The Willis Graham Act of 1921 effectively established telephone companies as natural monopolies, citing that "there is nothing to be gained by local competition in the telephone industry." The law effectively released AT&T from terms of its Kingsbury Commitment, allowing the company to acquire competing telephone companies under the oversight of the Interstate Commerce Commission (ICC). It was enacted by the 67th United States Congress and signed into law by President Warren G. Harding on June 10, 1921.

==Background==
The American Telephone and Telegraph Company (AT&T) was incorporated in 1885 as a wholly owned subsidiary of American Bell. On December 30, 1899, AT&T acquired the assets of American Bell and became the parent company of the Bell System. For extending telephone service nationwide, new technologies had to be developed to propagate telephony signals over ever-increasing distances. Until Bell's second patent expired in 1894, Bell Telephone was the only company that could legally operate telephone systems in the United States. Between 1894 and 1904, after Bell's patents expired, over six thousand independent telephone companies arose in the US.
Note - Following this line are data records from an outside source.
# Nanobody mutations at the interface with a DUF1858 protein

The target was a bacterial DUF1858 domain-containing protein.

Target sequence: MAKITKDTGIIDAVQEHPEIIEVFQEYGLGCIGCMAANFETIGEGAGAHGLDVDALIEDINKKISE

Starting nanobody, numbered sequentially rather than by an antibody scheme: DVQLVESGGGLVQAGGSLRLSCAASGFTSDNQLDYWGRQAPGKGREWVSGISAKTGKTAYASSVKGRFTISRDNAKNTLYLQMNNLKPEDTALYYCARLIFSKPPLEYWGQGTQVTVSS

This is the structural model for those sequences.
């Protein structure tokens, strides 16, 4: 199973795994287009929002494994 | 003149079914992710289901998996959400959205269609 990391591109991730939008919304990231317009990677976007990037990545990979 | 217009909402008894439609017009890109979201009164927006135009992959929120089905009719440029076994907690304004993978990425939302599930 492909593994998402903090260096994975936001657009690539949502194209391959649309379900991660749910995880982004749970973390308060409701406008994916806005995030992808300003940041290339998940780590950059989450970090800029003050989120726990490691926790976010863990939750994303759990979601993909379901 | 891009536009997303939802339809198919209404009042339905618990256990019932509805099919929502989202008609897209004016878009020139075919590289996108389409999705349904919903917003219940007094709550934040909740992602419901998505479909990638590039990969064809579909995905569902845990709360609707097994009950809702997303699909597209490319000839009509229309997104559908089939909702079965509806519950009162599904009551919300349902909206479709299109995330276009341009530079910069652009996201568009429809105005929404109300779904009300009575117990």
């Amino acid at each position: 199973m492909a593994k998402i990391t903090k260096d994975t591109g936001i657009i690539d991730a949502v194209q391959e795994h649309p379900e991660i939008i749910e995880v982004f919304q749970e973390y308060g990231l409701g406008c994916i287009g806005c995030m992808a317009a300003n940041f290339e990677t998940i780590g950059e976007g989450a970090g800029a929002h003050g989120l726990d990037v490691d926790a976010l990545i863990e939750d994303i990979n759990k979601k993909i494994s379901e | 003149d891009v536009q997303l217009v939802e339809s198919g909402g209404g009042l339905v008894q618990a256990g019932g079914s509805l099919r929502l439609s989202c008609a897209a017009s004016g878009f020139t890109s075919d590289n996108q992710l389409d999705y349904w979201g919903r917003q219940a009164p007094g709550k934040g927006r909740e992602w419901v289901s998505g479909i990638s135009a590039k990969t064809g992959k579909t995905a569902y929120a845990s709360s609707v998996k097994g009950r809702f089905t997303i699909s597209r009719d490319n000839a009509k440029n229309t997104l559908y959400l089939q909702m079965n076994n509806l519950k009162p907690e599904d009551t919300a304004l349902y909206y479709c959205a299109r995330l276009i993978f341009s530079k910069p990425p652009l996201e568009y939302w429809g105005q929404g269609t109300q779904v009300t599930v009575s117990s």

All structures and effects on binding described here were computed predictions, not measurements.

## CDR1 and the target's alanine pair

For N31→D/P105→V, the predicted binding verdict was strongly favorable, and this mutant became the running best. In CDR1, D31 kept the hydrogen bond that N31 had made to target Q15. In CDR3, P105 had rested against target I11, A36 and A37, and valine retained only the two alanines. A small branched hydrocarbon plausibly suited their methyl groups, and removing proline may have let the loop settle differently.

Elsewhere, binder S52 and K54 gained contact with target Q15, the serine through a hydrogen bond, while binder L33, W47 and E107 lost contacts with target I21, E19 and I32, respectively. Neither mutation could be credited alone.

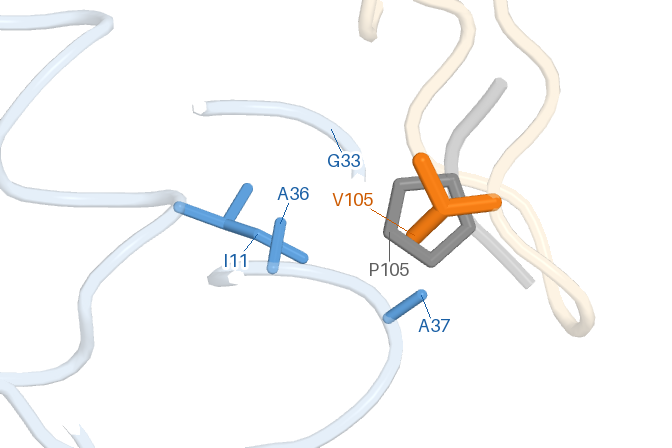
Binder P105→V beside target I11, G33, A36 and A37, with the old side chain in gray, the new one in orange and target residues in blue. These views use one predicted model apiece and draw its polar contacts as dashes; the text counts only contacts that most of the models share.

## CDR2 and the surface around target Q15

The rise of these new companies brought new problems. Telephone customers on different carriers had no way of contacting each other—there was no inter-connectivity between carriers. In order to connect all of the telephone customers, AT&T began acquiring independent telephone providers, much to the dismay of remaining independents. These independents complained to the attorney general that AT&T was eliminating the competition. In response to this, the attorney general referred the case to the Interstate Commerce Commission (ICC), which began an investigation. AT&T then agreed to a settlement, now known as the Kingsbury Commitment. This consisted of a letter from AT&T stating that "Bell agreed to provide interconnection to the independents and to refrain from further acquisitions."

However, AT&T continued to acquire more non-competing companies. The Willis-Graham Act, which was passed in 1921, shifted merger oversight to the ICC, lessening AT&T's constraints on the acquisition of competitors. This essentially repealed the Kingsbury Commitment. Because of this, by 1924 AT&T had acquired 223 of the 234 independent telephone companies with the approval of the ICC.